Now, though, everyone came to see Grandmother Regina. But she wasn’t coming for them, but for little Dorothy Winthrop, the toothless child running around the docks of Augusta, chasing after tired sailors and butterflies all day long. Grandmother Regina had swooped little Dorothy into her arms and handed her a small box. "This is for you," she had said. "Keep it safe and remember your heritage."
That was 35 years ago now. By traditional standards, it was 2054. Most people referred to it as 35 AS-- After the Sundering. Dorothy Winthrop was mostly alone now, alone in her little house by the sea, with her little dog, Coco, sitting in he lap. They were other Winthrop relatives that lived nearby-- they all lived at Winthrop House, on up the hill. This small, secluded corner of New England had somehow escaped nuclear devastation and continued to thrive.
"It's about time to go back to New York," the older woman whispered to her cream-colored maltipoo, placing the locket around her neck. "We'll have to talk to those crazy people again, Coco... It'll take forever to get there, but we always do it, don't we, girl?"
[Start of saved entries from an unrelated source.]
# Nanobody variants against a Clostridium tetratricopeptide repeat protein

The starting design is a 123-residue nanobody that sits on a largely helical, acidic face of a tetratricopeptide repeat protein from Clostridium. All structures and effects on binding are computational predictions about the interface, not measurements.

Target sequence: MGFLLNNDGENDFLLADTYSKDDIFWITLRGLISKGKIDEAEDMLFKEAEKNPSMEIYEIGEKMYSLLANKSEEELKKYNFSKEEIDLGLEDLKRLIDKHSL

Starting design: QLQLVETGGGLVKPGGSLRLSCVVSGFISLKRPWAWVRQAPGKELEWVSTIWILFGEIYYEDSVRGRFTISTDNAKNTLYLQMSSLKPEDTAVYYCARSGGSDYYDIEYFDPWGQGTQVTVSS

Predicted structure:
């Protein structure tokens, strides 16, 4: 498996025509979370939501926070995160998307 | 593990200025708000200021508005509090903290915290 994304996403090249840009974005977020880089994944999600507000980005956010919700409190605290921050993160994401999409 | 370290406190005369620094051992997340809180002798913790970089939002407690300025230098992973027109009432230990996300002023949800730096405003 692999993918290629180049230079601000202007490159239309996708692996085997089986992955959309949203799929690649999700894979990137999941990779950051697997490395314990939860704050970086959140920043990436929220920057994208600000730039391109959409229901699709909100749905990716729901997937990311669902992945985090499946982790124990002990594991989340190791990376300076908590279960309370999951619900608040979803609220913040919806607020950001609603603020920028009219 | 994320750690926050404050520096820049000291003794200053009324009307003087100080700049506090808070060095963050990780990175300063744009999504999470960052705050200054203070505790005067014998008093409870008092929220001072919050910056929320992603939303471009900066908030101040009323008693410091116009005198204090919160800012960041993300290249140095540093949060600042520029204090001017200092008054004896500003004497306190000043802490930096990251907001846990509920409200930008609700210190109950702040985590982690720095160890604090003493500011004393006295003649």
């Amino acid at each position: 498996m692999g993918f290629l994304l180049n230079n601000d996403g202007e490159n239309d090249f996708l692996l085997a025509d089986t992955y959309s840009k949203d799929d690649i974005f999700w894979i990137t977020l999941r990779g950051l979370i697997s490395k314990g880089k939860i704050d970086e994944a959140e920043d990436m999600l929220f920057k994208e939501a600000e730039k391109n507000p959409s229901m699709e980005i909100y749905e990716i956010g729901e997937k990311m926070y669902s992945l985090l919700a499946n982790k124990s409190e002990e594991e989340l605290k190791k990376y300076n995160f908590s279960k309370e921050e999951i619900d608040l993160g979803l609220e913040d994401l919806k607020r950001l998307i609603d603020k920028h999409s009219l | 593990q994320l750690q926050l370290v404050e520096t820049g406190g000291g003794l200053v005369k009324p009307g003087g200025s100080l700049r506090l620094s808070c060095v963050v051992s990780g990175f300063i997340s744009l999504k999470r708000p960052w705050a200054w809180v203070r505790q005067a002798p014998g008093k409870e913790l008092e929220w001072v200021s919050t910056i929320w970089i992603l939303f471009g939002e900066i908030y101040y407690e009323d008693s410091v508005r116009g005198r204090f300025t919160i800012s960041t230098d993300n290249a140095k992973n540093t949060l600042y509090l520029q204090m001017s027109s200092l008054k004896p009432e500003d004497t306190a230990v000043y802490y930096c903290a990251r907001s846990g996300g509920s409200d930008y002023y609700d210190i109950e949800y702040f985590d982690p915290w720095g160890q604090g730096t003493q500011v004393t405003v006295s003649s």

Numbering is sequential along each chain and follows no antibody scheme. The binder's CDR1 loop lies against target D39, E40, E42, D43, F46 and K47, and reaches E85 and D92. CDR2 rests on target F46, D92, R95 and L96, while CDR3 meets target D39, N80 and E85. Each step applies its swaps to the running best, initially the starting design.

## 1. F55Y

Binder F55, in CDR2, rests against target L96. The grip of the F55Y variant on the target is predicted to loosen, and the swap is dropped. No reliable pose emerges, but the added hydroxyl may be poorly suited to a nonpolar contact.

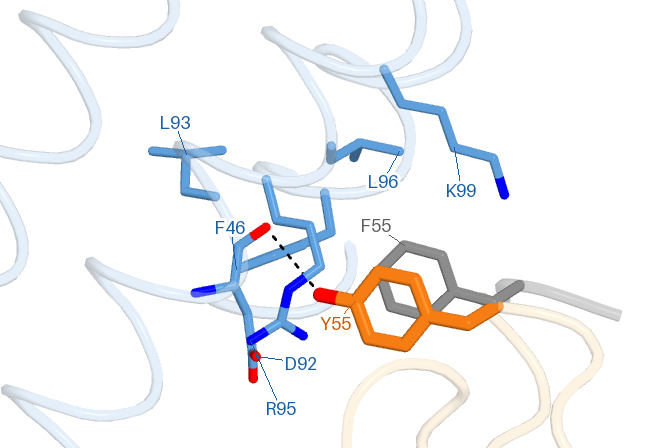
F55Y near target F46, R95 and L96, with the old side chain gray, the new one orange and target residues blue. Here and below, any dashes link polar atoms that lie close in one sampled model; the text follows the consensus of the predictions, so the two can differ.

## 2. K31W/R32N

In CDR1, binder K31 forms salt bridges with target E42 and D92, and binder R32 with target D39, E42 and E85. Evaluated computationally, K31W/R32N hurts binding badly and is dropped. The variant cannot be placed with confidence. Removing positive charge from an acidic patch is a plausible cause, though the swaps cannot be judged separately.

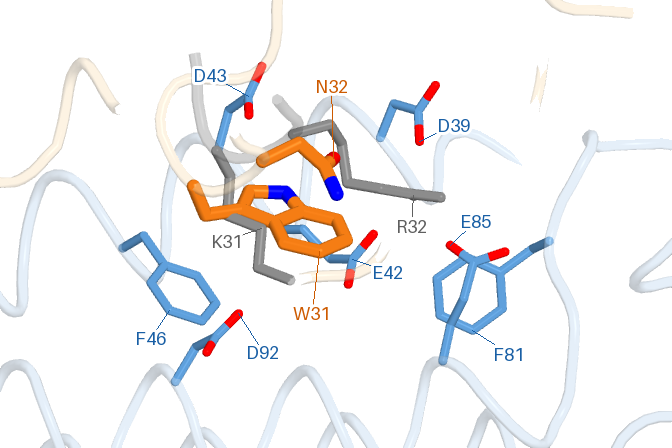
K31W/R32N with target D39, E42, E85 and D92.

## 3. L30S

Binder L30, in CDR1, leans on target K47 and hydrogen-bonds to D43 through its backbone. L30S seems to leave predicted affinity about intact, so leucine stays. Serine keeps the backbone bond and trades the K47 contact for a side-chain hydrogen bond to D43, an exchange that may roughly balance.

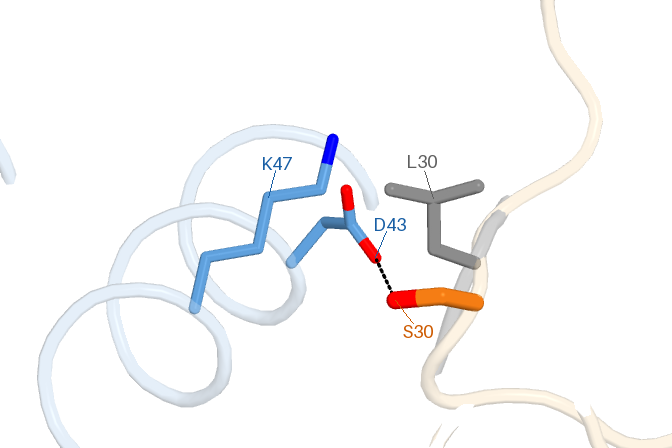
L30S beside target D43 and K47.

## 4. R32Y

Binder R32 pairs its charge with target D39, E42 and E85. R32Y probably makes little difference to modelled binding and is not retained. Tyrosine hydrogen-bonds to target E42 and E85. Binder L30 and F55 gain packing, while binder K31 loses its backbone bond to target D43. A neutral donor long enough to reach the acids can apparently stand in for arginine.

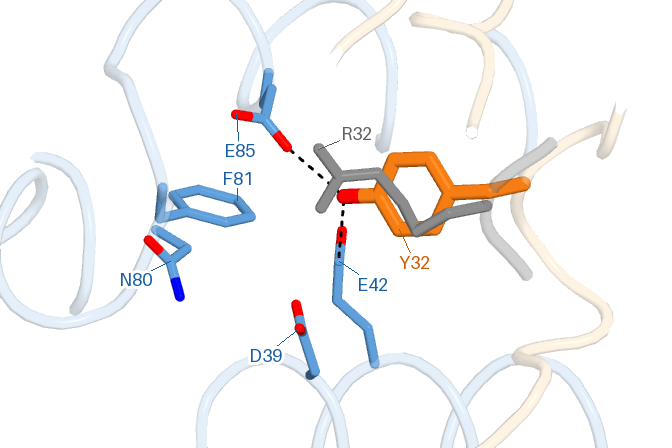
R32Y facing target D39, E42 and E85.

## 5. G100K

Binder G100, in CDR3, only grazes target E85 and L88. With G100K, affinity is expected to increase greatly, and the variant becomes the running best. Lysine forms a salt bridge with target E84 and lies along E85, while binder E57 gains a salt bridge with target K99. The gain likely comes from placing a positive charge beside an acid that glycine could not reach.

The little dog barked at her master in agreement, bright eyes smiling up at the human, as if to say, "Yes! We always do!" Dorothy reached for her cane and began to push herself up off the ground. Coco leaped off her lap as the older lady brought herself to stand. The little dog wagged its tail and pranced around the human's legs as Dorothy started to walk back towards the little path that led to the cottage, locket resting against her chest.
Dorothy stopped several feet in front of the cottage door and looked it up and down. "Well, Coco, we've got to get inside now, don't we?" She reached forward, turning the doorknob as a flash of light flooded the room in front of her. Coco started barking wildly as a man appeared in front of them both, spinning in a circle. Quickly regaining her composure, the older woman held her cane up as a weapon. "Get back! I'm armed!"
The man fell to the floor, head still spinning though he was laying down. "Not... here to hurt you," he moaned quietly.
"Then why the hell are you here, you great lump?" she snarled as Coco pounced on the man's chest, growling at him angrily, bouncing up and down.
"This." The man weakly held a... small locket up to her... a locket that... wasn't it--?
Dorothy clutched at the locket around her chest. They were... the same! The exact same locket! Well-- his was a little shinier, but somehow she knew that it was somehow hers. "What's your name?" she inquired, aggressively poking the man's leg with her cane.
"Titus... Winthrop," he breathed before his head fell to one side.
Dorothy hurried herself to her knees and checked his pulse. "Titus?" she breathed to herself. "Titus, don't be dead..." His pulse was there, though weaker than she would've liked. Clutching her cane, she pushed her glasses halfway up her nose and quickly stood once more, making her way into the hallway. Reaching for her phone, she dialed a few numbers and held it to her face, waiting for an answer.
"Hello?" a man's voice answered.
"It's Dorothy. Titus is here, but not the one from last time. I think it might be his son."